6  The record before us shows that in each of the named plaintiffs' cases the deductible collision coverage was elected by the policyholder as an option on the no-fault application form. We do note a sample form of Allstate's which did not offer deductible coverage on the no-fault application. If a policyholder executed such an application or if he rejected all of the no-fault property damage options but was otherwise afforded collision coverage, then presumably his policy would provide traditional collision coverage.Not before us in the record, but asserted in the briefs, is the insurance companies' contention that lesser premiums were charged giving credit for the reservation of subrogation rights. What effect this sort of evidence would have in a proper case, we cannot say.
Paine, Dalis, Smith & McElreath, Larry I. Smith, Nixon, Yow, Waller & Capers, John B. Long, Lee & Clark, H. Sol Clark, James M. Thompson, Gambrell, Clarke, Anderson & Stolz, Irwin W. Stolz, Jr., Seaton D. Purdom, for appellees.
Karsman, Brooks, Painter & Callaway, Stanley M. Karsman, Kenneth L. Royal, for appellant (case no. 45004).
Jones, Osteen, Jones & Arnold, Billy N. Jones, G. Brinson Williams, Charles M. Jones, for appellees.
Ranitz, Mahoney, Forbes & Coolidge, Morton G. Forbes, Birney Bull, for appellant (case no. 45003).
Rand & Ezor, Kenneth Behrman, Walbert & Hermann, David E. Walbert, Paul D. Hermann, Bell & Bell, John C. Bell, for appellees.
Powell, Goldstein, Frazer & Murphy, David R. Aufdenspring, Dean S. Daskal, for appellant (case no. 45002).

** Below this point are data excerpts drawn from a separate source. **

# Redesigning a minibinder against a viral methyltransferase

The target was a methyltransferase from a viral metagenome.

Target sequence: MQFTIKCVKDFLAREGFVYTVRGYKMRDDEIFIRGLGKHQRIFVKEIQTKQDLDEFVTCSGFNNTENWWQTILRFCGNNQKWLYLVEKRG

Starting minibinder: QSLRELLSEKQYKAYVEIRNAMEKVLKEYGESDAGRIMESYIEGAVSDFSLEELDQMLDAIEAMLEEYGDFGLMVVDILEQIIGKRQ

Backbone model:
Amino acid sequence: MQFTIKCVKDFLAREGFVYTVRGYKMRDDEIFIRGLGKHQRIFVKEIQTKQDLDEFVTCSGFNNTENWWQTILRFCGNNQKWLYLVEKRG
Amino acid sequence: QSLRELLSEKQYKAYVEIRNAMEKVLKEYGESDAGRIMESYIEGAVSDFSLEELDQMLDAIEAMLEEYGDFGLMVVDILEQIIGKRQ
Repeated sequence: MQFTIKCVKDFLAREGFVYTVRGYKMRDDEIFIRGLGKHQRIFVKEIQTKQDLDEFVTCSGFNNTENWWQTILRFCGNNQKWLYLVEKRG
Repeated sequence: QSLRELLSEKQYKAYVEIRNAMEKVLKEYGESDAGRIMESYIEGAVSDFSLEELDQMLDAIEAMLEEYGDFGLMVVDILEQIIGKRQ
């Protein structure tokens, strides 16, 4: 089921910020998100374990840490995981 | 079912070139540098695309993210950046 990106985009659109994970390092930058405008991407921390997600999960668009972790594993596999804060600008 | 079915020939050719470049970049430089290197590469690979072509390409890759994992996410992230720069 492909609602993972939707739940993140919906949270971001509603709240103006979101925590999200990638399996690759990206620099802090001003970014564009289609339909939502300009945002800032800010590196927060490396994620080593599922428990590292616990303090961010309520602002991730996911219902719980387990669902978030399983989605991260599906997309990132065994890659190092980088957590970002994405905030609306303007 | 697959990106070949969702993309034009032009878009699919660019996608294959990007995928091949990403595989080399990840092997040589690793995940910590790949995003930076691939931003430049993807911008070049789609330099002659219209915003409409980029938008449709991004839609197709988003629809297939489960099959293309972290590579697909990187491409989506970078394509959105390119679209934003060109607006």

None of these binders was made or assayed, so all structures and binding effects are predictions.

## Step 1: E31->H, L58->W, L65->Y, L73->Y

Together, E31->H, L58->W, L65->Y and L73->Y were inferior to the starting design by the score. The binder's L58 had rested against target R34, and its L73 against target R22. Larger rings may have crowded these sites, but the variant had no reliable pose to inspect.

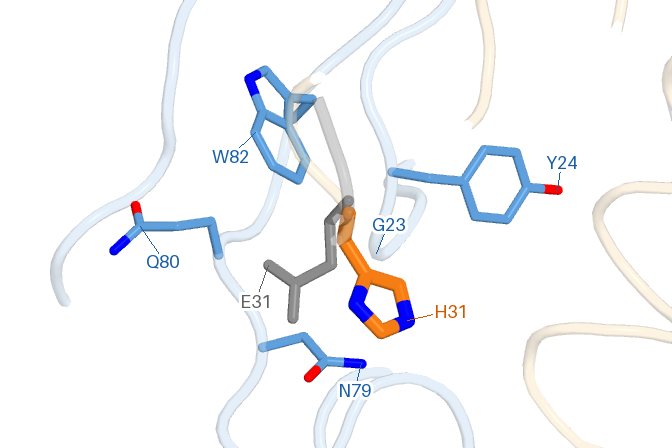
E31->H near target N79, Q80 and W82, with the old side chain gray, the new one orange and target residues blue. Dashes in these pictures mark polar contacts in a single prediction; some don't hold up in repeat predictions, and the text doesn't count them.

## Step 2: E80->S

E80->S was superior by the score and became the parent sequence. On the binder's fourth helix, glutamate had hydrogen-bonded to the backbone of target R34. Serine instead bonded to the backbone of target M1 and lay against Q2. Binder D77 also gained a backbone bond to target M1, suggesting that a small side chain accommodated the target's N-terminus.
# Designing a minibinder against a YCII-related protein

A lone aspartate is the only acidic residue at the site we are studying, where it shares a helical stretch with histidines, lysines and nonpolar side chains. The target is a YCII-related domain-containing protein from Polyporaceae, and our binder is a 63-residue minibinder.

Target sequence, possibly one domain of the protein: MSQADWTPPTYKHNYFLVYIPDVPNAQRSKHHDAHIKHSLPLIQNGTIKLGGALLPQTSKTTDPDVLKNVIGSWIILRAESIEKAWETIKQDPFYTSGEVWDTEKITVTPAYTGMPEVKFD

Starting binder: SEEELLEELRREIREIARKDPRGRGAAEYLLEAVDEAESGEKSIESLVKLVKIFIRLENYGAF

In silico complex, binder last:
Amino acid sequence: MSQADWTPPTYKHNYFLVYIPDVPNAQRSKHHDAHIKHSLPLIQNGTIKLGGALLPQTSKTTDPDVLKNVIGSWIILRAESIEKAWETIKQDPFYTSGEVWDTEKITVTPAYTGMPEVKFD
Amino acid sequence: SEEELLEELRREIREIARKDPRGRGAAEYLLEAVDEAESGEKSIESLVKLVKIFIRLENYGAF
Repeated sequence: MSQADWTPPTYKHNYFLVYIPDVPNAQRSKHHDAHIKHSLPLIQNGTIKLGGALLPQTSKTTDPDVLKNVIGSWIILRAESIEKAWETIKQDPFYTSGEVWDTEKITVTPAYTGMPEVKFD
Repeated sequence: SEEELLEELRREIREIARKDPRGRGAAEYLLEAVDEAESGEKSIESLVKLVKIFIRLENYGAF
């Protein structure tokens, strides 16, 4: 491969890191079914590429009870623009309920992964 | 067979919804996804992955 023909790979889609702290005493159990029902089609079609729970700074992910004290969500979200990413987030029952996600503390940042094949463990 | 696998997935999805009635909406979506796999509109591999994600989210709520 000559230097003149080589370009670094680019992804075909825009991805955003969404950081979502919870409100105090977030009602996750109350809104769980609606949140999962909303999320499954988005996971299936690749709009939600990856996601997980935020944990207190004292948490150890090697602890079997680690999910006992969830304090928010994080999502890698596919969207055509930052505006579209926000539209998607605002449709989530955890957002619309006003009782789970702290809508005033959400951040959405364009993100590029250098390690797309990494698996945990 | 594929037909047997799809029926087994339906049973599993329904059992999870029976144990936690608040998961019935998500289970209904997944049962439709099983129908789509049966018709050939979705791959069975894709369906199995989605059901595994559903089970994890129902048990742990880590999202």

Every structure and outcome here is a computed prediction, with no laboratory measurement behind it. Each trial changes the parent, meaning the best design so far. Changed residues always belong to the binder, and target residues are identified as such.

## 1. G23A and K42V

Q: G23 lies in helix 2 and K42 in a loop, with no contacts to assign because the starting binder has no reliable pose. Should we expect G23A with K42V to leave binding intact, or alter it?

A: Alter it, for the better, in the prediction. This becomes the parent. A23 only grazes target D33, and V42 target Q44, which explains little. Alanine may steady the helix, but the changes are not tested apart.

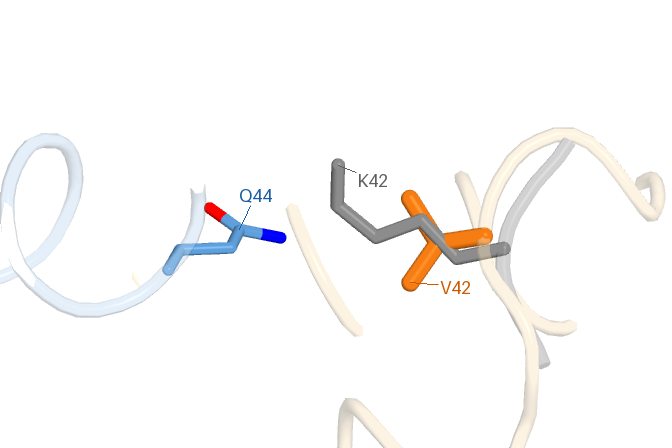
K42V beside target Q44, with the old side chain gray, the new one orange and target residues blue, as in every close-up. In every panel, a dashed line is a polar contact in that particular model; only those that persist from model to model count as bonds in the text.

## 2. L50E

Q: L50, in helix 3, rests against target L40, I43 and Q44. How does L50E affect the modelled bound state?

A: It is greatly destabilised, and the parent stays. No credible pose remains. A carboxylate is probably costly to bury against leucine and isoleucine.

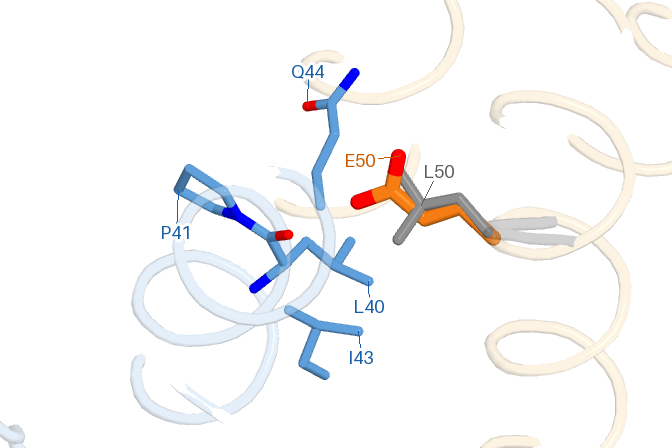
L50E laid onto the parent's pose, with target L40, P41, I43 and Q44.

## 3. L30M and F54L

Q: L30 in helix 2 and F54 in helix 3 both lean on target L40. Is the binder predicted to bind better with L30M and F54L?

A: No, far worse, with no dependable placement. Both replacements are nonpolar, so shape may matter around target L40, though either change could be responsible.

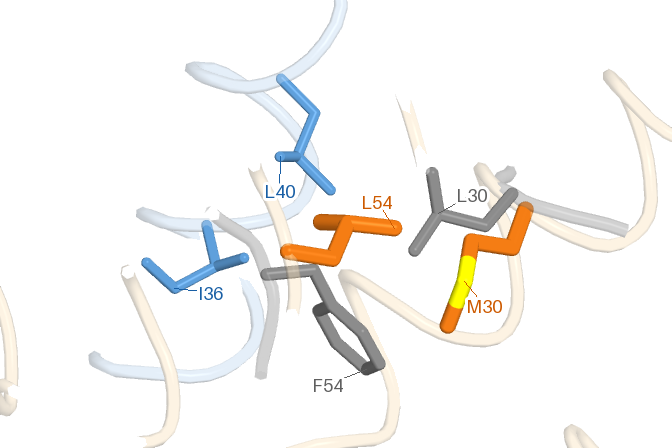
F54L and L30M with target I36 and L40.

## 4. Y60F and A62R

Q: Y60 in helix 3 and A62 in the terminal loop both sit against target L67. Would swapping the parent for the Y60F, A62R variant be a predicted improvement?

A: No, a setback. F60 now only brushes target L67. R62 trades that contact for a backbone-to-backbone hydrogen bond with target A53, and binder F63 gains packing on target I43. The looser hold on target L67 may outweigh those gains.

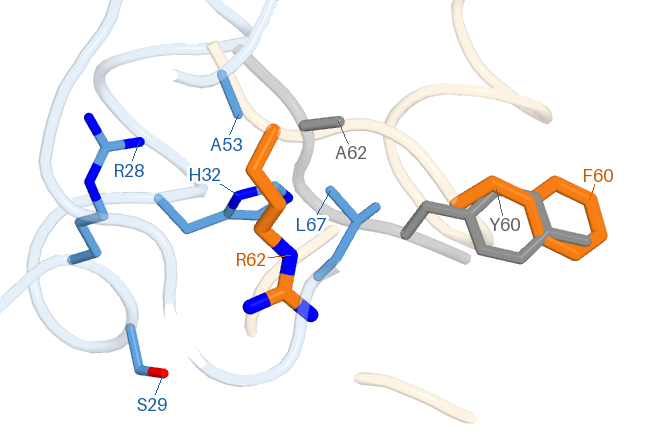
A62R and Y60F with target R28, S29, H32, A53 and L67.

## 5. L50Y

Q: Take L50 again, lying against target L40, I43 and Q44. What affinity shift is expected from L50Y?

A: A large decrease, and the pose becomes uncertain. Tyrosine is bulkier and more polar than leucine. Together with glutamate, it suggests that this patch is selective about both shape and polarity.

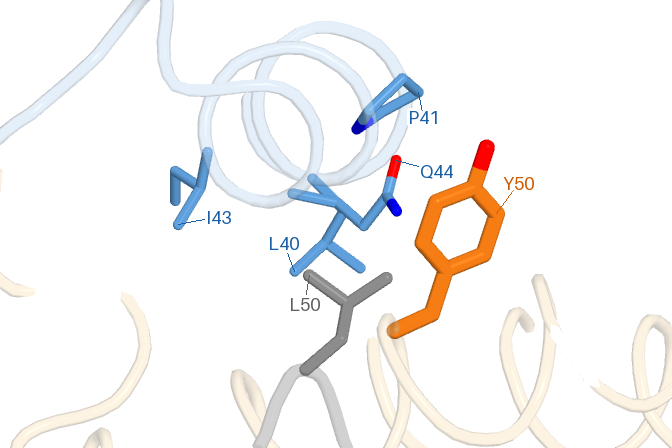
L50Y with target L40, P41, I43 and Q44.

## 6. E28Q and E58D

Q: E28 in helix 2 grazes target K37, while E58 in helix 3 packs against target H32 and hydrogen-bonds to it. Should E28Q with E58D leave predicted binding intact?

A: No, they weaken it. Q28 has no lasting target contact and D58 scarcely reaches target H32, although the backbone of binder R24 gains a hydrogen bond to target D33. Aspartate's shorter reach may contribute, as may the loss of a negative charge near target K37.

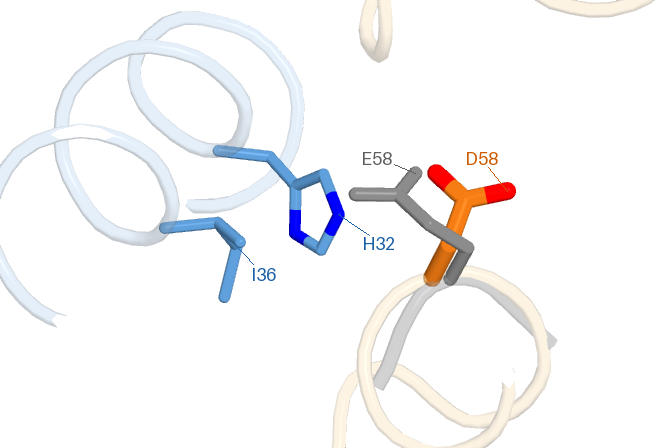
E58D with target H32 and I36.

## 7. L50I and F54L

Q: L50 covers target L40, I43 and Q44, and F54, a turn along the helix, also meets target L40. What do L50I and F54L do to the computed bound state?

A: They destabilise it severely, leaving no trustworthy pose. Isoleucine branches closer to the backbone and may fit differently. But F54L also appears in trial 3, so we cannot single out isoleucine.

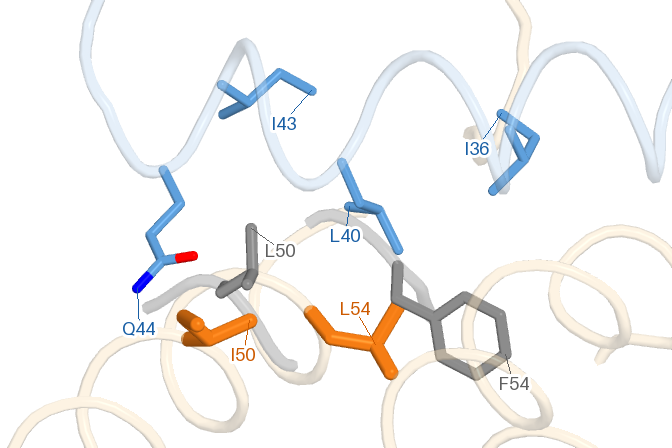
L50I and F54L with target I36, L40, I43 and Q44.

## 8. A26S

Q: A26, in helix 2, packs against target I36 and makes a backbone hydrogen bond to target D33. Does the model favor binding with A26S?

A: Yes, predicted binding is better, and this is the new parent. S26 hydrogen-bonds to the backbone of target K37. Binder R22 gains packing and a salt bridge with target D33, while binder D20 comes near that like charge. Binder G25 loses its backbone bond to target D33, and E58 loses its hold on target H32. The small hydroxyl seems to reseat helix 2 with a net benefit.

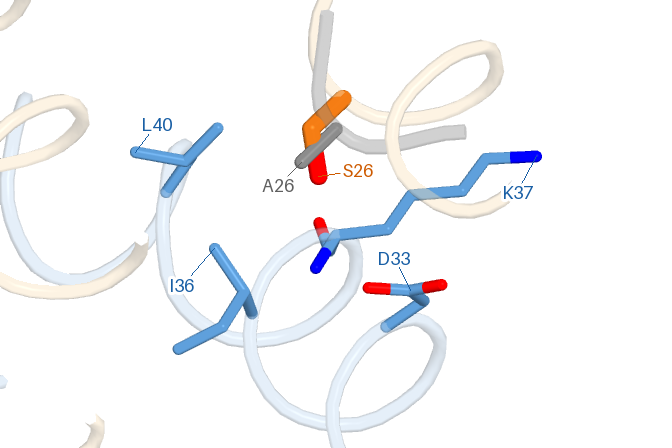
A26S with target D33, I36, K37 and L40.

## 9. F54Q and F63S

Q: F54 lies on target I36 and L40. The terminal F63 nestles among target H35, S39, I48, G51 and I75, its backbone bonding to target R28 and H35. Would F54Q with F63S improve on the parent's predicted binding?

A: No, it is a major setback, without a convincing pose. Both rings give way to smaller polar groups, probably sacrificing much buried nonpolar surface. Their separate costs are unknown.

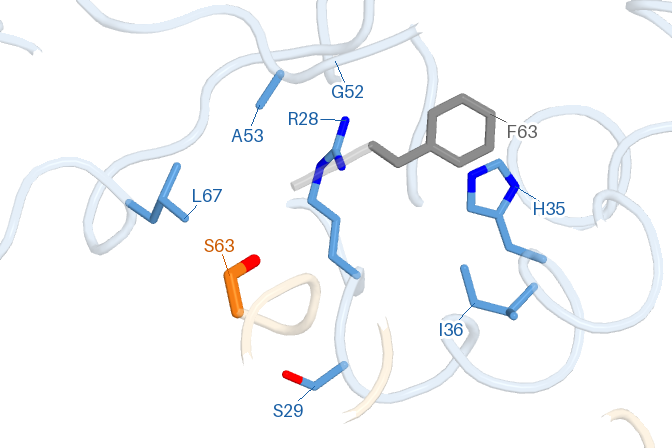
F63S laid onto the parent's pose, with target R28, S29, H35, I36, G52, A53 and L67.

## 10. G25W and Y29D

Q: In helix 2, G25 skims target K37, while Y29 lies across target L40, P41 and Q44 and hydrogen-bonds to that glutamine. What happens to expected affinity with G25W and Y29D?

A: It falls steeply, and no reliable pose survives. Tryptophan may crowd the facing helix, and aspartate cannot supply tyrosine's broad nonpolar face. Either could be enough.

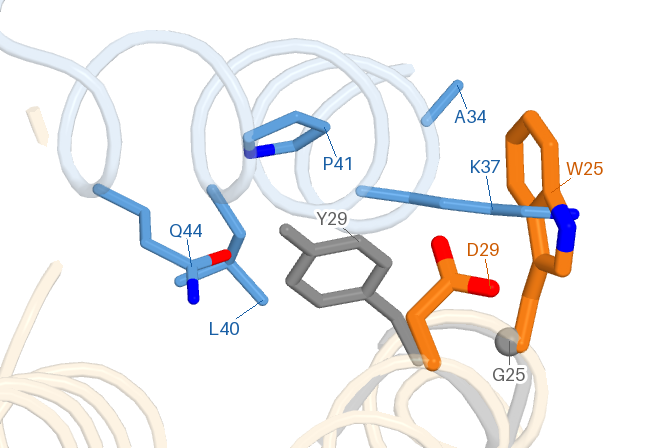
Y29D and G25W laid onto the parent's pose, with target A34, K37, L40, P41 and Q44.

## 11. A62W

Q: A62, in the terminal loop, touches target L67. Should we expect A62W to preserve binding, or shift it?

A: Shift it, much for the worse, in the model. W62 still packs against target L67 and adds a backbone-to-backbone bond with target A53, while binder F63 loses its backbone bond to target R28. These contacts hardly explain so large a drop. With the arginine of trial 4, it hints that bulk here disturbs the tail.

Nixon, Yow, Waller & Capers, John B. Long, Lee & Clark, H. Sol Clark, James M. Thompson, Gambrell, Clarke, Anderson & Stolz, Irwin W. Stolz, Jr., Seaton D. Purdom, Paine, Dalis, Smith & McElreath, Larry I. Smith, James M. Thompson, for appellee.
Alston & Bird, Ronald L. Reid, Nill V. Toulme, Ricky Charles Silver, Miller, Simpson & Tatum, John B. Miller, Ranitz, Mahoney, Forbes & Coolidge, Morton G. Forbes, Groover & Childs, Denmark Groover, Jr., for appellant (case no. 45001).